陳嬸轉過身去,背對著所有人,肩膀劇烈地顫抖,兩隻手死死捂著嘴,不敢讓哭聲漏出來。隔壁弄堂裡隱約傳來收音機的聲音,在播報新聞,播音員用昂揚的語調念著“知識青年踴躍報名、奔赴邊疆建設祖國”。
那聲音穿過煤煙和醃雪裡蕻的氣味,穿過陳家敞開的院門,落在這間小屋裡,每一個字都像是從另一個世界飄來的。
陳根生死死咬著嘴唇,咬得發白,不敢抬頭看弟弟的名字被寫在登記冊上。

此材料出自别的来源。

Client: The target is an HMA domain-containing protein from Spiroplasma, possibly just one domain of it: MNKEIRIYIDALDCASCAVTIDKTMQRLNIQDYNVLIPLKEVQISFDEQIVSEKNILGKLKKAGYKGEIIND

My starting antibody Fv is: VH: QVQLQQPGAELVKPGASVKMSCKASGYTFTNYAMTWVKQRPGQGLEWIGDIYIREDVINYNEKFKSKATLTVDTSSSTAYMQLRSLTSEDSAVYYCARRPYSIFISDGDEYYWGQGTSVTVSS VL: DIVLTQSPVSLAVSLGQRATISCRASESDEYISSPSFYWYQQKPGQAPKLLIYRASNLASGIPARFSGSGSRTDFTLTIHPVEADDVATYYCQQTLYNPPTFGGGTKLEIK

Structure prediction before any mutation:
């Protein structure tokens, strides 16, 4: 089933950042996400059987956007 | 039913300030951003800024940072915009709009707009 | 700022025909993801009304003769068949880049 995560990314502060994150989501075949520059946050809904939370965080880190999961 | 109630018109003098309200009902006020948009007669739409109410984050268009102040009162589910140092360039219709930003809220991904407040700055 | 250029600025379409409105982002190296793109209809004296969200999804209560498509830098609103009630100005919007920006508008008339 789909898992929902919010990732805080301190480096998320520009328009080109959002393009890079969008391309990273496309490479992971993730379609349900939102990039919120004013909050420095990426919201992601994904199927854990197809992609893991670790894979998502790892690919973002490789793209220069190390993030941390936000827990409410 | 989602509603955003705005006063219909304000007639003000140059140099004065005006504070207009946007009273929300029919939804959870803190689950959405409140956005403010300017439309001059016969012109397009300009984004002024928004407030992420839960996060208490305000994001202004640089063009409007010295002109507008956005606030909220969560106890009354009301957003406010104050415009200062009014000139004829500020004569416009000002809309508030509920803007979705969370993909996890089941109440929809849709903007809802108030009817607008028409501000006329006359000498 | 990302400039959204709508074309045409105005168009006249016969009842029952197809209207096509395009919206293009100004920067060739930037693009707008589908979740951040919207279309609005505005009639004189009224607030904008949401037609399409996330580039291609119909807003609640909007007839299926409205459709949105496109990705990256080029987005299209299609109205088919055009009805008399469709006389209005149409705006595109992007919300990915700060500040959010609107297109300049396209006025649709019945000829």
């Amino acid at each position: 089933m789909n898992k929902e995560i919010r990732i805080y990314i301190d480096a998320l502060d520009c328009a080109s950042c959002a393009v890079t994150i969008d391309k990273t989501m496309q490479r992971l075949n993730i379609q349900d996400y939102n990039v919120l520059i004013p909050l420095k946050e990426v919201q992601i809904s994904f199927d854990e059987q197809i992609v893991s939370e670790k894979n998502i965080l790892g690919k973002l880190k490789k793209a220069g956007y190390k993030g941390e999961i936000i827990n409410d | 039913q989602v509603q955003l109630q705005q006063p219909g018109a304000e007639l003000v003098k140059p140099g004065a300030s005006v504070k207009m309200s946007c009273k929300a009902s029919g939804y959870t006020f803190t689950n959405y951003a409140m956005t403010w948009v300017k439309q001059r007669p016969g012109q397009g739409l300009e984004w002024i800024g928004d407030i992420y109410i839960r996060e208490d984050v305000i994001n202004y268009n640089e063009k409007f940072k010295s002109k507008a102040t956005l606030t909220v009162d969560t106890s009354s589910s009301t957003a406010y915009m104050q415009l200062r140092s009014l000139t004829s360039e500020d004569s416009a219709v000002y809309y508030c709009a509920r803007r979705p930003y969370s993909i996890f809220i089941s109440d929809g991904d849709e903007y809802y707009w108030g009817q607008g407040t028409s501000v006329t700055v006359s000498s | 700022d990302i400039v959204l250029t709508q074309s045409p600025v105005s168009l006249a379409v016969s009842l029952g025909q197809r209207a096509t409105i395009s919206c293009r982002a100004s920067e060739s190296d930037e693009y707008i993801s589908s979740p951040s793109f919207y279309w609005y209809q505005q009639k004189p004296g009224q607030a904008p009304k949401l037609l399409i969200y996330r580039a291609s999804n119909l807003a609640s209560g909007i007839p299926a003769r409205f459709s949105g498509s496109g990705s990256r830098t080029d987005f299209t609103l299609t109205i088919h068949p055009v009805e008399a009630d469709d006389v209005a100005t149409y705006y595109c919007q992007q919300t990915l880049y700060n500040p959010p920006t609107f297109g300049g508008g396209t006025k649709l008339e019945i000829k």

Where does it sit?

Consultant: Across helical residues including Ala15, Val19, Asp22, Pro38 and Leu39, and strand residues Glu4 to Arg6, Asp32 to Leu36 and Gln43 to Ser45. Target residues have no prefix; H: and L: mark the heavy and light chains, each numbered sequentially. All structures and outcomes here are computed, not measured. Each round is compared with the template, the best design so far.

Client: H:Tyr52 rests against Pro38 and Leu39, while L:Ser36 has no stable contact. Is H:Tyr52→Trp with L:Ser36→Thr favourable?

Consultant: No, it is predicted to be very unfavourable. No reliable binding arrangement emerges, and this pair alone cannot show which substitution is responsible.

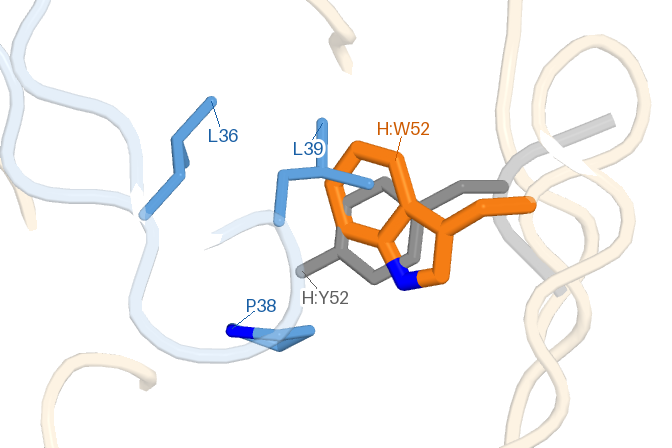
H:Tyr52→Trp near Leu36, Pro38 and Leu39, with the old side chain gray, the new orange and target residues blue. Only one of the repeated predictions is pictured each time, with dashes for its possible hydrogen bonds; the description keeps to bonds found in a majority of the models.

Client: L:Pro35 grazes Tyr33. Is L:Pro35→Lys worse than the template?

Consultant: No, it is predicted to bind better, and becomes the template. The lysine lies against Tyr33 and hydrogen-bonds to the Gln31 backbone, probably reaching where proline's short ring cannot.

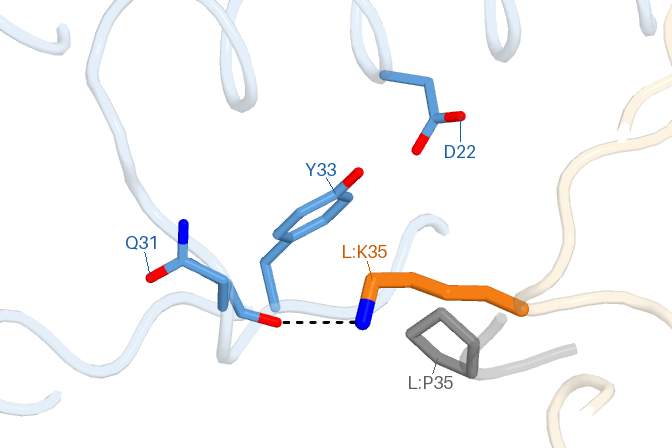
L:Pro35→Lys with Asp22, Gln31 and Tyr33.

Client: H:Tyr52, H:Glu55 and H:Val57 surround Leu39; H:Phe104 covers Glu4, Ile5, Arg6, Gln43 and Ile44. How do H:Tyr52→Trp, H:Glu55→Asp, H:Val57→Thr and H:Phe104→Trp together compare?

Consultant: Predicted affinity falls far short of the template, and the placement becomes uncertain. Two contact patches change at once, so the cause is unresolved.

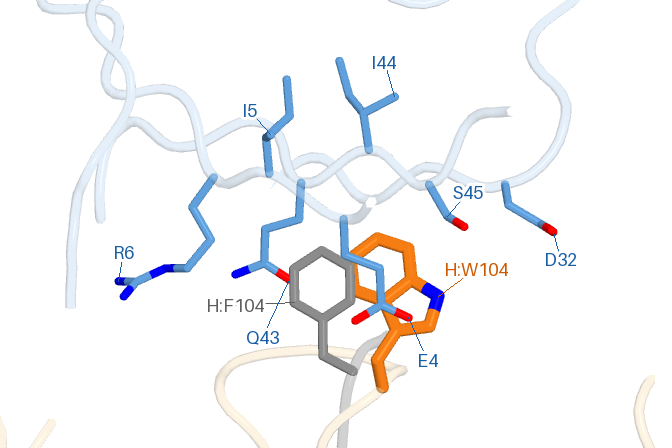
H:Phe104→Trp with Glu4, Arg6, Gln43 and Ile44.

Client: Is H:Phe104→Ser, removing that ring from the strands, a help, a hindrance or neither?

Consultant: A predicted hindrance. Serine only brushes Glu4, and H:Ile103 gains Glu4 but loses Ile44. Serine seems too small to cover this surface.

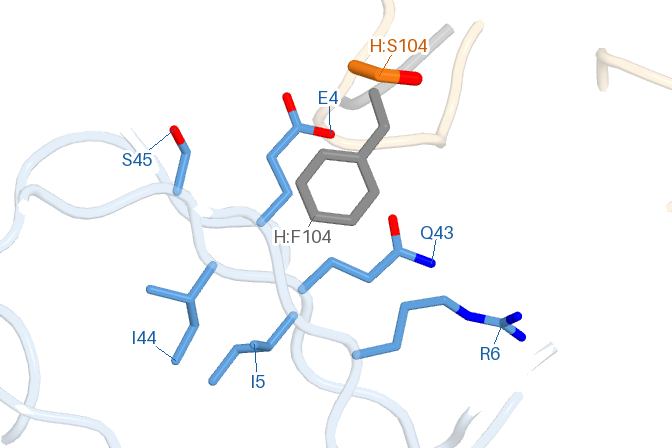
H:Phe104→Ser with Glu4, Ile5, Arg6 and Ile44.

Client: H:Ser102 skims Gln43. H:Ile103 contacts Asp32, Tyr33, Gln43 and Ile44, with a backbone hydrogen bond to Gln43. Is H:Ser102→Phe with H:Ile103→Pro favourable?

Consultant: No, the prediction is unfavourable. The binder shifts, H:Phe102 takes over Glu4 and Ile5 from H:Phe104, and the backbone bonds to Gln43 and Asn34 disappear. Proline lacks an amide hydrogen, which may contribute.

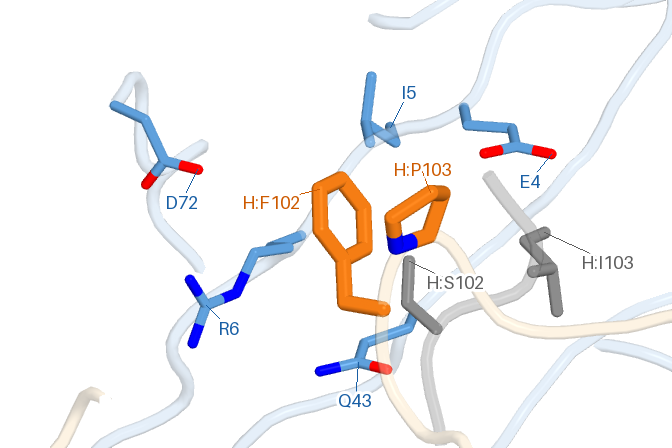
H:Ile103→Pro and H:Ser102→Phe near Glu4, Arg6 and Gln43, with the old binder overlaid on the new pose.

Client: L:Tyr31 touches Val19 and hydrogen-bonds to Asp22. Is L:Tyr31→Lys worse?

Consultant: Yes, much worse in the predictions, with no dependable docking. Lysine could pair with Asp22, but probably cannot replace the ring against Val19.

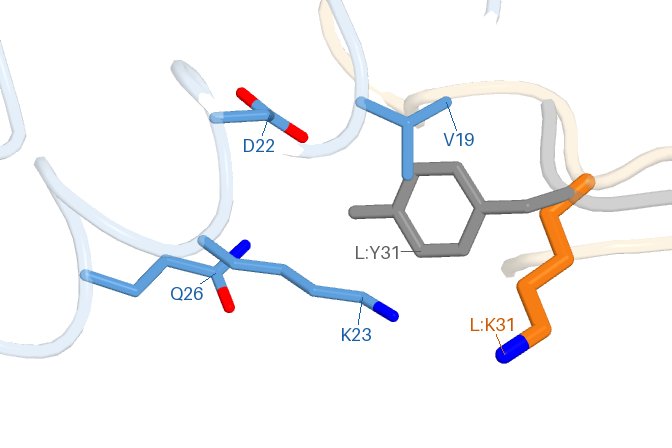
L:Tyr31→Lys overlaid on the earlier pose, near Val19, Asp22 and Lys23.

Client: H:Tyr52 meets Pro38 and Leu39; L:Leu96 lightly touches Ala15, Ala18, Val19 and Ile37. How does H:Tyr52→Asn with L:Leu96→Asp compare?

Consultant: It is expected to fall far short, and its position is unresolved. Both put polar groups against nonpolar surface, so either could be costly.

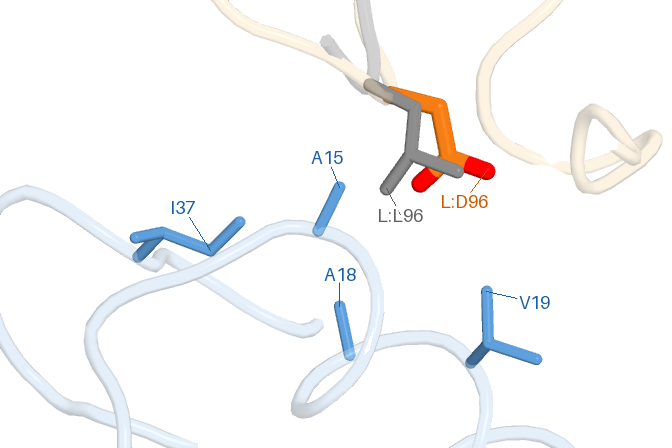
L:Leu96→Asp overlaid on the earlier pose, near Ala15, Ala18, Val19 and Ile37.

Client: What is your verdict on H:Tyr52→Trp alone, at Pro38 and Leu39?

他的手攥在桌沿,青筋畢露。
他想喊一聲“我去”。
話到嘴邊,舌尖抵著牙關,卻怎麼都吐不出去。
他怕。
怕那幾千里路的戈壁灘,怕風沙打在臉上的疼,怕到了那邊舉目無親、吃不飽穿不暖。
他剛才說“我能頂下來”,可他想頂的是爹爹的工位,是仍留在在魔都、在滬東廠、在爹媽身邊。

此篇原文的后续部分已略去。